Data shown -
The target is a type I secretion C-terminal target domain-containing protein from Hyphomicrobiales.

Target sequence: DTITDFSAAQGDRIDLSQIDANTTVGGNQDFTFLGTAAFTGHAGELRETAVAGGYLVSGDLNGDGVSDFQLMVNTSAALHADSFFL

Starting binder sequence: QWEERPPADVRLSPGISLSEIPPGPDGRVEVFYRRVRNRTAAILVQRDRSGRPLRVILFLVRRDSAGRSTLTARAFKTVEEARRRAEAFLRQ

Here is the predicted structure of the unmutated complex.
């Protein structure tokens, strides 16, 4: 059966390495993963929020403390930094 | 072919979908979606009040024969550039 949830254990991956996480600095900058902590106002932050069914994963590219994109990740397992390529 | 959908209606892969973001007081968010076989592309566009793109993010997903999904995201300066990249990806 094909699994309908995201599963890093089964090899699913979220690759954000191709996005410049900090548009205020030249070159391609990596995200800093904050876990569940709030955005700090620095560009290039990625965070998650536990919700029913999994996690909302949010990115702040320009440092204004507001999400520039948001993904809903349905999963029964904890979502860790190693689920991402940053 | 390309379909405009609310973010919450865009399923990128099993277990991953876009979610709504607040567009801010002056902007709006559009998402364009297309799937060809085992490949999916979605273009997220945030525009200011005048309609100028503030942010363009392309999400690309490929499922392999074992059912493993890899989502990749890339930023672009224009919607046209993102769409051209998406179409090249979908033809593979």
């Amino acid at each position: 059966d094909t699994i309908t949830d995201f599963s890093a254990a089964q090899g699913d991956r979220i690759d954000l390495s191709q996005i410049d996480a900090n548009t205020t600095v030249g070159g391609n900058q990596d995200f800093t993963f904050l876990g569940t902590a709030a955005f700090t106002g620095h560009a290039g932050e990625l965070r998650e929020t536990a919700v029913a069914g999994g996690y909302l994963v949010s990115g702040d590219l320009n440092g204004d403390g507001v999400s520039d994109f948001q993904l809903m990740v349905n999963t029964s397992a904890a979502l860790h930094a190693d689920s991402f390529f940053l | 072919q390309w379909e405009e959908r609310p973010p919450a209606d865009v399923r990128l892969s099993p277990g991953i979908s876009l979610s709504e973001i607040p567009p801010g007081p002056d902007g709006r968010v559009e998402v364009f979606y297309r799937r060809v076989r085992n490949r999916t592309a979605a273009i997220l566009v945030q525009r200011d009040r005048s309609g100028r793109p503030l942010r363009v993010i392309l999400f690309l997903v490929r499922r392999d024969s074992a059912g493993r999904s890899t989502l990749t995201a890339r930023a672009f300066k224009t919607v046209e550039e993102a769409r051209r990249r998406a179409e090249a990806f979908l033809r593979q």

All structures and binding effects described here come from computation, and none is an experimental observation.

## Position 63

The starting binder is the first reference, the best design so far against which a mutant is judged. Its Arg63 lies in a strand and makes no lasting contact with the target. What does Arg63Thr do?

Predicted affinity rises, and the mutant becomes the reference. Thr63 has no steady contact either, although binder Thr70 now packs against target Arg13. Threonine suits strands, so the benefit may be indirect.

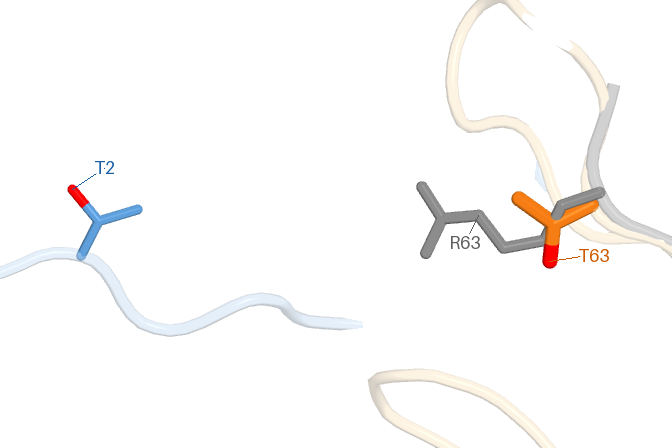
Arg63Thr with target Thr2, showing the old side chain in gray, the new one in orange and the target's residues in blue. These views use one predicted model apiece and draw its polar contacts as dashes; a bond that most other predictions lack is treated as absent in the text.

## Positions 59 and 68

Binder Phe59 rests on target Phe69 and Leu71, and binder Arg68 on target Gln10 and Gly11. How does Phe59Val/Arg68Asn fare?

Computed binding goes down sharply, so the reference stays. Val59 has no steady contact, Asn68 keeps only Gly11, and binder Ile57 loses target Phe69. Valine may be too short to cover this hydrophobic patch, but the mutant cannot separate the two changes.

How to complete this task - In the listing above, find each line containing "against" and copy it.

Response -
The starting binder is the first reference, the best design so far against which a mutant is judged. Its Arg63 lies in a strand and makes no lasting contact with the target. What does Arg63Thr do?
Predicted affinity rises, and the mutant becomes the reference. Thr63 has no steady contact either, although binder Thr70 now packs against target Arg13. Threonine suits strands, so the benefit may be indirect.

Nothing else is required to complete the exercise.